Hayatımıza balıklama dalan bir kelime oldu “BOYKOT”..
Ben de peşine düştüm bu kelimenin ve tarihin ayak izlerinden bakın ne bulup çıkardım..
1880..
İrlanda..
Çiftçiler yoksulluk içindedir..
Geçinememektedirler..
Hele 1889 yılının hasatı kötünün de ötesine geçer ve ellerine geçen kıt mahsulü ambarlarda çürümeye başlar.
Çiftlikleri kiradır ve İngiliz soylularına yüksek kiralar ödemekten yılmışlardır.
Toprak sahibi Lord Erne”den indirim talep ederler.
Oysa toprakları yöneten ve son kararı veren bir İngilizdir ve adı da Charles Boycott”dur.
Bu talebi Charles efendi reddeder ve üstelik bazı kiracı çiftçileri de polis marifetiyle topraklarından attırır.

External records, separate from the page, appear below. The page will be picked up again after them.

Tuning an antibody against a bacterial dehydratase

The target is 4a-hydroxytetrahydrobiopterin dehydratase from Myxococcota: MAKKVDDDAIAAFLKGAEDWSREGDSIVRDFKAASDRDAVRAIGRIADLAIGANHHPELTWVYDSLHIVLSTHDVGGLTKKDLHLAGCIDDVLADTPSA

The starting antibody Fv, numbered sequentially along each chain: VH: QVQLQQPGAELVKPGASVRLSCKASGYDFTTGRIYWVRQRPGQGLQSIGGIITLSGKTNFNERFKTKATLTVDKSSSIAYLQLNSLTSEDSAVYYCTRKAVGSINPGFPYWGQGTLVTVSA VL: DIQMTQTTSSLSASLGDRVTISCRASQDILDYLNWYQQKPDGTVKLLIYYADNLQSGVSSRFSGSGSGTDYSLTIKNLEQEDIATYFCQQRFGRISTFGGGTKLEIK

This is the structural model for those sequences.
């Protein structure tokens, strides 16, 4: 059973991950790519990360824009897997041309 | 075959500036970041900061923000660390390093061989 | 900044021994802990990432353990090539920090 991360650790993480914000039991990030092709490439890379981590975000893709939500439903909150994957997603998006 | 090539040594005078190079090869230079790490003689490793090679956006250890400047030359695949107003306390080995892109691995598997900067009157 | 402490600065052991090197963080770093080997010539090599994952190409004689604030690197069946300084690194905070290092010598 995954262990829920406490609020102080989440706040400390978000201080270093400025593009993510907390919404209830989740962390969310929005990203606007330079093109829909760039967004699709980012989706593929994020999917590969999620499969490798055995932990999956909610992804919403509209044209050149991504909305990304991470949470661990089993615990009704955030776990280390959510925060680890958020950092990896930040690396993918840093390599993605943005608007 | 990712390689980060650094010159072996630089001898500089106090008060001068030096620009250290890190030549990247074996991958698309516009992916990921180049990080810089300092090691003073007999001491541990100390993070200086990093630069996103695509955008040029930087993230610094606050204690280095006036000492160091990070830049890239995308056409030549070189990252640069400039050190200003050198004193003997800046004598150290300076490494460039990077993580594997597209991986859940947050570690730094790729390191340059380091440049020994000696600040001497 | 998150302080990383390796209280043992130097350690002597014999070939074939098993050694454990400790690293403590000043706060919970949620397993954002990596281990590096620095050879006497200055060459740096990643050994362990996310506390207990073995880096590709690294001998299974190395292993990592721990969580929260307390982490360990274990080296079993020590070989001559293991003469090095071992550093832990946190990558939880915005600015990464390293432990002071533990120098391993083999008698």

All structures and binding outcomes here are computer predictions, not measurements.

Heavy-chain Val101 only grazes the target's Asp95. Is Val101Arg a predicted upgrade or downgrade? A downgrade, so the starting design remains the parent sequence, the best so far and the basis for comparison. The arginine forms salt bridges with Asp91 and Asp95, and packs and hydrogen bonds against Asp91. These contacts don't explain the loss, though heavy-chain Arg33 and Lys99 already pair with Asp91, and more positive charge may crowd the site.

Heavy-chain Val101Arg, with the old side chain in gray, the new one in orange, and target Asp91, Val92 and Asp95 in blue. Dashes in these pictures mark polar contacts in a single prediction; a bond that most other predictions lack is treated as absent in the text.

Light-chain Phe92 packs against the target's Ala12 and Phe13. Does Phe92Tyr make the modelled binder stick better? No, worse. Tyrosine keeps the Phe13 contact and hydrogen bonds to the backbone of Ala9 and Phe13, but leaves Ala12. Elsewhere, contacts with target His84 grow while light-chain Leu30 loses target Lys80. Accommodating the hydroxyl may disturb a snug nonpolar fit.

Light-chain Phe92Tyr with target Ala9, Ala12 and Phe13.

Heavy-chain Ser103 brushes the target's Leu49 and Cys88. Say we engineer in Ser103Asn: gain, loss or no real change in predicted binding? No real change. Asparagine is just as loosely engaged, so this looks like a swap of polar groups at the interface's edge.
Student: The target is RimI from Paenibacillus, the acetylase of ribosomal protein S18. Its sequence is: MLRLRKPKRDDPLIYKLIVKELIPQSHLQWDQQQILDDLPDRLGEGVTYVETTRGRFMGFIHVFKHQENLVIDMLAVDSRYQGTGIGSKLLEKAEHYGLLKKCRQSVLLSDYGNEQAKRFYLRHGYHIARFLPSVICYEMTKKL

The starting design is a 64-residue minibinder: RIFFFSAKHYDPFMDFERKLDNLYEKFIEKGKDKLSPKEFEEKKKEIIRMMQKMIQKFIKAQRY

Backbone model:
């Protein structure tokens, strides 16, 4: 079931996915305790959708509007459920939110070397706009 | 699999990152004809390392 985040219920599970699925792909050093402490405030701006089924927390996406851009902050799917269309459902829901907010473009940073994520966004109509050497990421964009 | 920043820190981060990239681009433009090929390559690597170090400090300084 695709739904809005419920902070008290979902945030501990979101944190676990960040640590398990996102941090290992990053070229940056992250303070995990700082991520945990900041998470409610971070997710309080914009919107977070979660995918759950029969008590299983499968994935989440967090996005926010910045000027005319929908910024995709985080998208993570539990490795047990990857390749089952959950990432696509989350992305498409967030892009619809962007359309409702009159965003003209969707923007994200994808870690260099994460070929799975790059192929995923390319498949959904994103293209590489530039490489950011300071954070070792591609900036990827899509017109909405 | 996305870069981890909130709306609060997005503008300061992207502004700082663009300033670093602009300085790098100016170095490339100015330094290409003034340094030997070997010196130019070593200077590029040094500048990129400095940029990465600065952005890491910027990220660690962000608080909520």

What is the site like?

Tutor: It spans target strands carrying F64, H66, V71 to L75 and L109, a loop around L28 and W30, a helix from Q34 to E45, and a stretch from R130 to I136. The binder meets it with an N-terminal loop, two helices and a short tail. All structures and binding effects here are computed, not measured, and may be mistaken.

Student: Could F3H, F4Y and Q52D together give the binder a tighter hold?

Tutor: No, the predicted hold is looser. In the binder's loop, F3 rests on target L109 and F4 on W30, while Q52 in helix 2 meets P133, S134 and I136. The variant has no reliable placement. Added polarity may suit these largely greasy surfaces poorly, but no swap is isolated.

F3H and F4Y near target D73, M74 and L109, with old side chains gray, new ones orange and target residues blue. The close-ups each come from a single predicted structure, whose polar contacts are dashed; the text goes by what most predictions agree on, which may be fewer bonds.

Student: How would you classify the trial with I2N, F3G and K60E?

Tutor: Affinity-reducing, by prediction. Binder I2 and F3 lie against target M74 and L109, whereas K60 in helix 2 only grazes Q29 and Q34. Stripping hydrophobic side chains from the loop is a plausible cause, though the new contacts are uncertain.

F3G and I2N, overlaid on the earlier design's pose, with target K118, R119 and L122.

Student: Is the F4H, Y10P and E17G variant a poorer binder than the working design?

İrlandalılar buna karşılık örgütlenmeye başlarlar.
“Onun hiçbir şeyini almayın, iş verirse gitmeyin, bir mal ona ait ise bırakın” şeklindeki fısıltı kampanyası örgütlü bir direnişe dönüşür ve tabii ki ses getirmeye başlar.
Charles Boycott izole edilir.
Tarlasında çalışanlar işi bırakır.
Dükkan sahipleri ona hiçbir şekilde mal satmamaya başlar.
Postacılar mektuplarını getirmez olur..
Komşuları selamı bile keser..
İşte o günden sonra “Boycott” ekonomik ve sosyal dışlama eylemlerinin adına dönüşür..
Bugün dünyamızda yaygın biçimde kullanılan bu yöntem her konuda yalnız kalmış bir adamın soyadıyla başlamıştı..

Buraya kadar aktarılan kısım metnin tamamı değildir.